Hank Azaria reportedly steps down as voice of Apu on ‘The Simpsons’

Thank you, but Hank Azaria won’t be coming again.

The Emmy Award-winning actor known as the voice of Apu Nahasapeemapetilon on “The Simpsons” — the longtime character who owns the Kwik-E-Mart convenience store — has stepped down from that role, according to a report in Slash Film.

“All we know there is I won’t be doing the voice anymore, unless there’s [some way] to transition it or something,” Azaria told the site. He later added it was a mutual decision between him and the show’s producers, saying: “We all made the decision together. We all agreed on it. We all feel like it’s the right thing and good about it.”

A “Simpsons” rep tells The Post there is no comment on this matter.

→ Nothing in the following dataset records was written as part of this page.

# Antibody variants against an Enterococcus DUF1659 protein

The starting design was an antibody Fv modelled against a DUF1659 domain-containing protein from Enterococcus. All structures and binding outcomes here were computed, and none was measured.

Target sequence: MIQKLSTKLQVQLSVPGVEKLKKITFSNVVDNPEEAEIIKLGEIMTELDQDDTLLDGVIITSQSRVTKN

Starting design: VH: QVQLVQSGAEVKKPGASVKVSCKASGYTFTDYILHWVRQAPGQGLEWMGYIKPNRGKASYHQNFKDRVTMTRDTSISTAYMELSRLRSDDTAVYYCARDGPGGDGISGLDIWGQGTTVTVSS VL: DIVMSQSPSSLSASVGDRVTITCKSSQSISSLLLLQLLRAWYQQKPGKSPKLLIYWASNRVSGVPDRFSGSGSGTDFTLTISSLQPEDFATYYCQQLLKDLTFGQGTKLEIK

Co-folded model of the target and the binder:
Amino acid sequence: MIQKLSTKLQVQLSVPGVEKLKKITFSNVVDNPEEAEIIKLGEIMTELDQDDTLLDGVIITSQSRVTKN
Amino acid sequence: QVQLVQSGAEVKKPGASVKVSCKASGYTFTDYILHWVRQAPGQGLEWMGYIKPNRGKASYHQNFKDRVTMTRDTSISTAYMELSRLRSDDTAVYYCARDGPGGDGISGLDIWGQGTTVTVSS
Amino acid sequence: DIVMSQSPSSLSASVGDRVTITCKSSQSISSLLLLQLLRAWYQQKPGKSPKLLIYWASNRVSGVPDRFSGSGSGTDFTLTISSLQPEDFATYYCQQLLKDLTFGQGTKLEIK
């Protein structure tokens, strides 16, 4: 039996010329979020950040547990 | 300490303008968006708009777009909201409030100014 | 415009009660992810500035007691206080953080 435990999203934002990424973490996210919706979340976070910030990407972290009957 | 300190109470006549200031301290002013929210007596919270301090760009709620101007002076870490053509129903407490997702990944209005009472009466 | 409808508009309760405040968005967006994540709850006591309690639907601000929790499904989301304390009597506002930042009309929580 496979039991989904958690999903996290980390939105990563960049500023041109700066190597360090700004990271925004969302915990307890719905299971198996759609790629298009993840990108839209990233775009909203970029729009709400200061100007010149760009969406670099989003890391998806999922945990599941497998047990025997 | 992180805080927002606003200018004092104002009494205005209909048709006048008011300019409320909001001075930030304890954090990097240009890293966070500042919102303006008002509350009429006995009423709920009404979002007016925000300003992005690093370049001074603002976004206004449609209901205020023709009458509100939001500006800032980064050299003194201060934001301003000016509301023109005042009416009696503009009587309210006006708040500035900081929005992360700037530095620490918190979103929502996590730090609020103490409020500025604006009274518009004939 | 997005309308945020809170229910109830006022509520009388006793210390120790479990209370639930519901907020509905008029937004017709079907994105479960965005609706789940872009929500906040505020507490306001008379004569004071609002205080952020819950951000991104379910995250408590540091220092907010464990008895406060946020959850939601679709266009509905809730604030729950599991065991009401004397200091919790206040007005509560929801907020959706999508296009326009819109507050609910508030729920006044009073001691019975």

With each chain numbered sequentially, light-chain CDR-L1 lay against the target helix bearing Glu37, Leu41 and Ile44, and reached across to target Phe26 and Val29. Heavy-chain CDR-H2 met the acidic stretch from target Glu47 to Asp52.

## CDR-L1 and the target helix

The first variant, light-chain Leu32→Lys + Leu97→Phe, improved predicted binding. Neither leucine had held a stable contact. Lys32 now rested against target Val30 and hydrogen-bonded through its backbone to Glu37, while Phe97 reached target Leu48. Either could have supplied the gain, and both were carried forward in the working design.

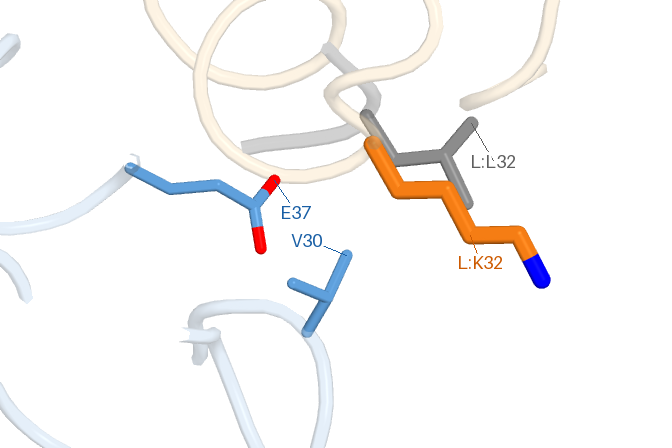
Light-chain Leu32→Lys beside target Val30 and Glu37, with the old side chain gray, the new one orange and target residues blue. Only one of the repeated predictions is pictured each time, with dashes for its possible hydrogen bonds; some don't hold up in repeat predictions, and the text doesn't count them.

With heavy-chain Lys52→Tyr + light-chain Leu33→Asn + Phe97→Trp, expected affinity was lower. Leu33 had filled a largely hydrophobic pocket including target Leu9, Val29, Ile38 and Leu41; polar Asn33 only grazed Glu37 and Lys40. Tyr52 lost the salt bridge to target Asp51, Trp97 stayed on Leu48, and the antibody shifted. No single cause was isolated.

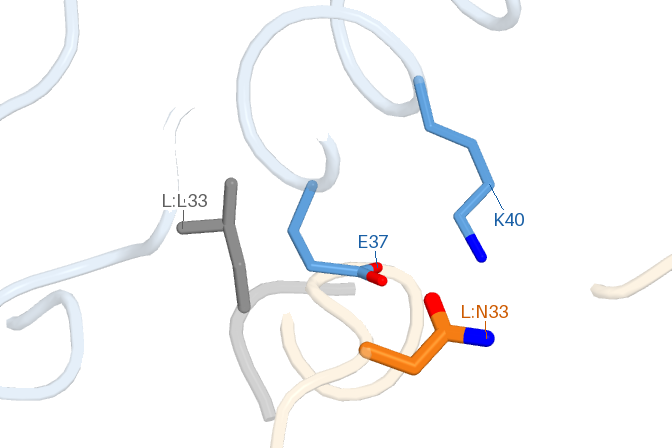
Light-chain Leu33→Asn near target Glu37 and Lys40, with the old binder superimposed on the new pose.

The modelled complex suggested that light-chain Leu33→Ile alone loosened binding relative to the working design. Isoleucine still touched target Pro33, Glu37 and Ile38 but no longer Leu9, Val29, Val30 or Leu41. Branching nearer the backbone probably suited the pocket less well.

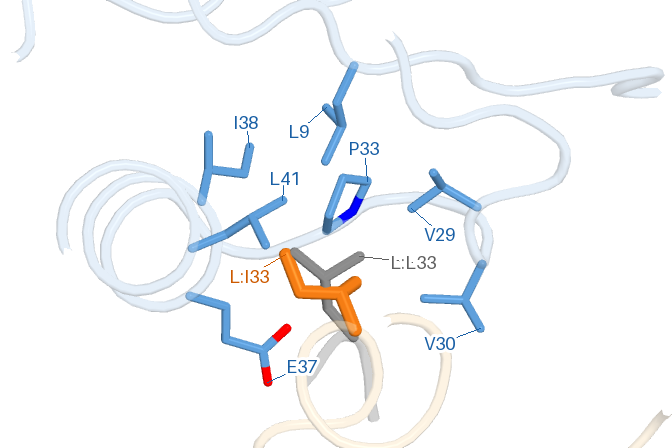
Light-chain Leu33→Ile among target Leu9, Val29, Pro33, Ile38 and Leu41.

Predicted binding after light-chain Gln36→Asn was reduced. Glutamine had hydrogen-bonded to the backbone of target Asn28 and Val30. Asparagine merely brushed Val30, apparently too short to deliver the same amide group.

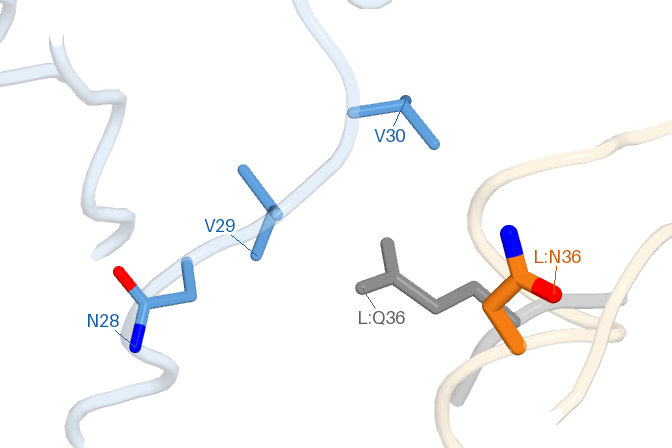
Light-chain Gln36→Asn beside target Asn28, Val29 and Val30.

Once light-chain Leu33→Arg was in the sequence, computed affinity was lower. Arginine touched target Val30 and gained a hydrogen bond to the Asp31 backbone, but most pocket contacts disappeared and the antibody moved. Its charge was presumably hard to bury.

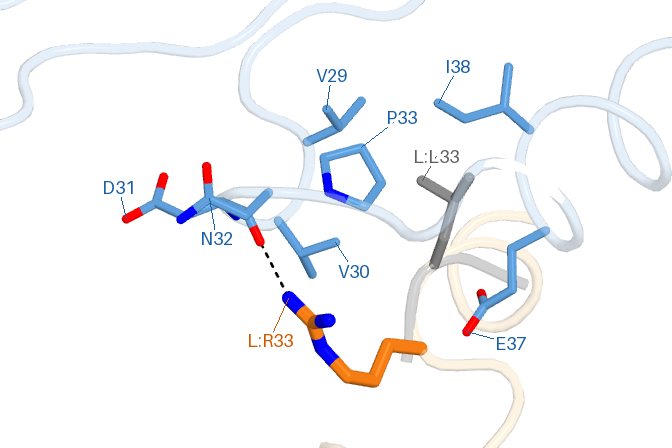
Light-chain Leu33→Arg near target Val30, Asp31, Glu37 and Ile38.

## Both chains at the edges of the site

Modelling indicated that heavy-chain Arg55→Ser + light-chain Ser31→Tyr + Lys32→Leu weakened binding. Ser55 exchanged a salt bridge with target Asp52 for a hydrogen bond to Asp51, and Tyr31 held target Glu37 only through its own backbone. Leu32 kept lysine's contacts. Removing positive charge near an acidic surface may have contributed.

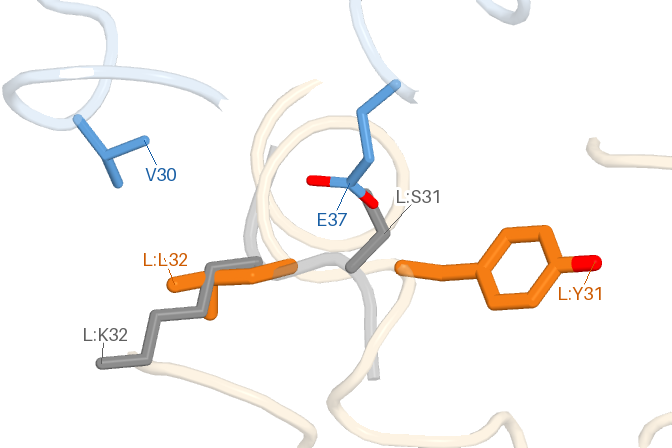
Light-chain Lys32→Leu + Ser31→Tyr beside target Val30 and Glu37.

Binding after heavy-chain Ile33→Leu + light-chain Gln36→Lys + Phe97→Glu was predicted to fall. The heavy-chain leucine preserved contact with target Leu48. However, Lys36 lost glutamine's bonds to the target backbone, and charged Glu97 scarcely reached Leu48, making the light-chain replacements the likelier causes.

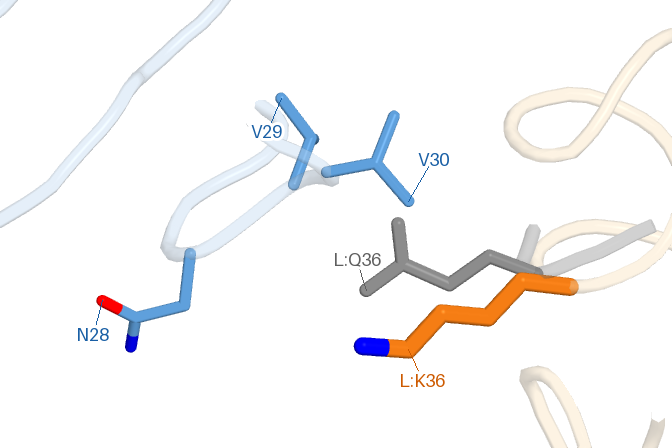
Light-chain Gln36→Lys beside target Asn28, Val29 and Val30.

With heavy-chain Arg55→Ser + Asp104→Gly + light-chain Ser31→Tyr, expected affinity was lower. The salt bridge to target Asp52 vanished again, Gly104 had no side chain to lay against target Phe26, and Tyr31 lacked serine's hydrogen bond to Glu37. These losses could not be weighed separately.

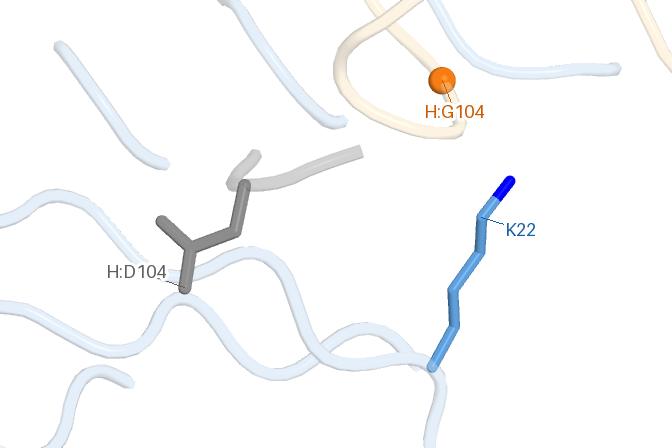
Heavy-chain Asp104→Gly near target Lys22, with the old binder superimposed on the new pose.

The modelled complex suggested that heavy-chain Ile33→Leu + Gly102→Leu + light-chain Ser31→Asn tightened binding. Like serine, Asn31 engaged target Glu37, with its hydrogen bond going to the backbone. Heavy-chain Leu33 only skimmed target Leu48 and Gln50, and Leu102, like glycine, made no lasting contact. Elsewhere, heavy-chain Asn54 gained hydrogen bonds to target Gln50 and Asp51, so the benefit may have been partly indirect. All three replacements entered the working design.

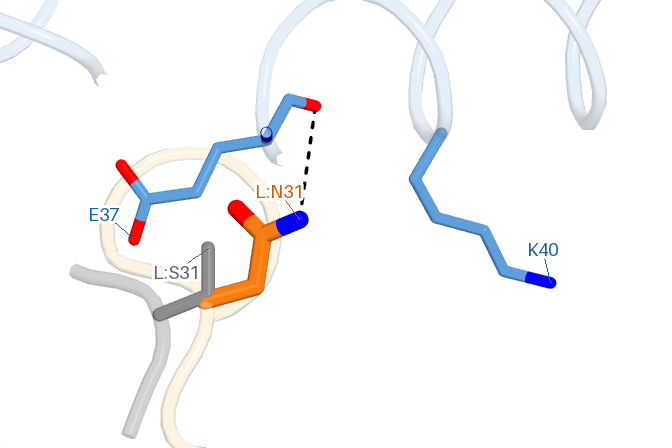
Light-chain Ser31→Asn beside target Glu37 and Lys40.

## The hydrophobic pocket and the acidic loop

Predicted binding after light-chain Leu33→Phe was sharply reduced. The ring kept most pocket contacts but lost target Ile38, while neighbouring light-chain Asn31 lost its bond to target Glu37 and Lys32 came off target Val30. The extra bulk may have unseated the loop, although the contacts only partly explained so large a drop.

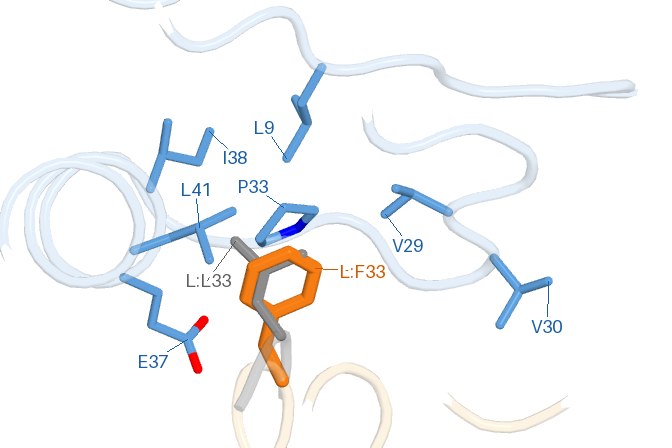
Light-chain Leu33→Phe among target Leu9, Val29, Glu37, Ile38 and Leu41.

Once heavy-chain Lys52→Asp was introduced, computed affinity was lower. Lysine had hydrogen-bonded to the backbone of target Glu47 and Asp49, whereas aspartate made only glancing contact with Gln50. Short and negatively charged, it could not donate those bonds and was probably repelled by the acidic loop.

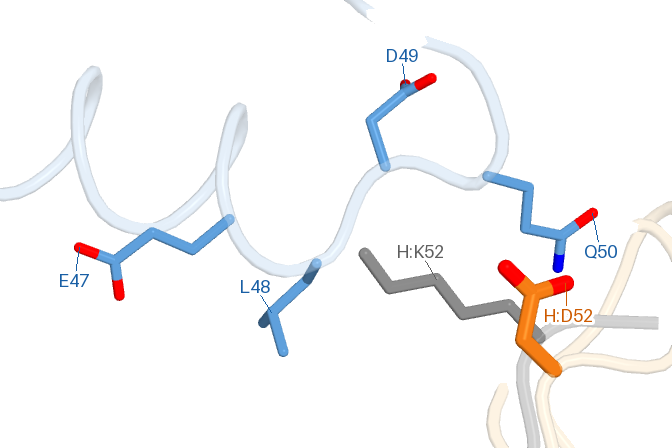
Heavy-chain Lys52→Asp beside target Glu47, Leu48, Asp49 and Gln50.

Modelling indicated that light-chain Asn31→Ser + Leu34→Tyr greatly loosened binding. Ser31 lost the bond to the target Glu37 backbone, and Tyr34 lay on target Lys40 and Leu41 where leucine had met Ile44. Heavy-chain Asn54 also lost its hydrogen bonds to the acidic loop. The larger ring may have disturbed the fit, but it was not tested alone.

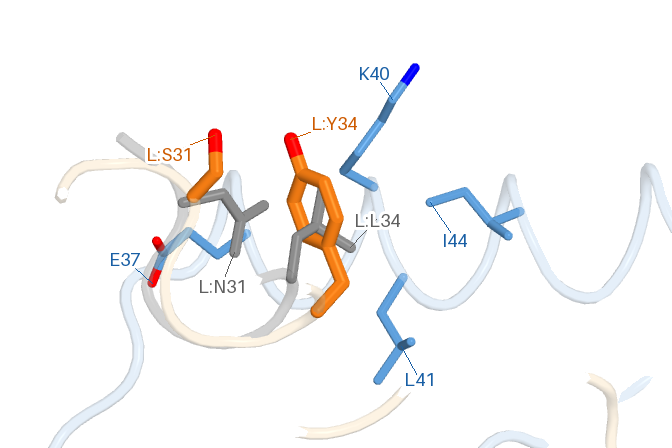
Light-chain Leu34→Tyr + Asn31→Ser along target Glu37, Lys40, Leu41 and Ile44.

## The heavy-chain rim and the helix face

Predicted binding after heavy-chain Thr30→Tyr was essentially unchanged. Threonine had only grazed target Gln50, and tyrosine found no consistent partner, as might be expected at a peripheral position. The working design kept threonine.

Azaria has voiced Apu since February 1990, making his debut in a first-season episode titled “The Telltale Head.” Azaria, who’s also long been known for his role in “The Birdcage,” won four Emmys for Outstanding Voice-Over Performance for his work on “The Simpsons.”

Slash Film adds that even without Azaria, Apu could remain on “The Simpsons.”

“What they’re going to do with the character is their call,” Azaria told the site. “It’s up to them and they haven’t sorted it out yet. All we’ve agreed on is I won’t do the voice anymore.”

The role of Apu has not come without controversy.

In the 2017-released documentary “The Problem With Apu,” comedian Hari Kondabolu first addressed the issues surrounding Apu — mainly, white actors portraying South Asians as stereotypes.

Several months after its release, in an interview with USA Today, the show’s creator, Matt Groening, addressed Apu’s portrayal as stereotypical.

“I’m proud of what we do on the show. And I think it’s a time in our culture where people love to pretend they’re offended,” he said.

That elicited a response from Kondabolu, saying Groening “sounds like every other troll on the internet who didn’t see the documentary . . . It was, at times, insulting and was frustrating to many of us who were solely represented by that one image.”

Just before Groening offered his remarks, Azaria addressed the controversy on “The Late Show With Stephen Colbert.”

“I think the most important thing is to listen to Indian people and their experience with it,” he said on the show. “I really want to see Indian, South Asian writers in the writers room . . . including how [Apu] is voiced or not voiced. I’m perfectly willing to step aside. It just feels like the right thing to do for me.”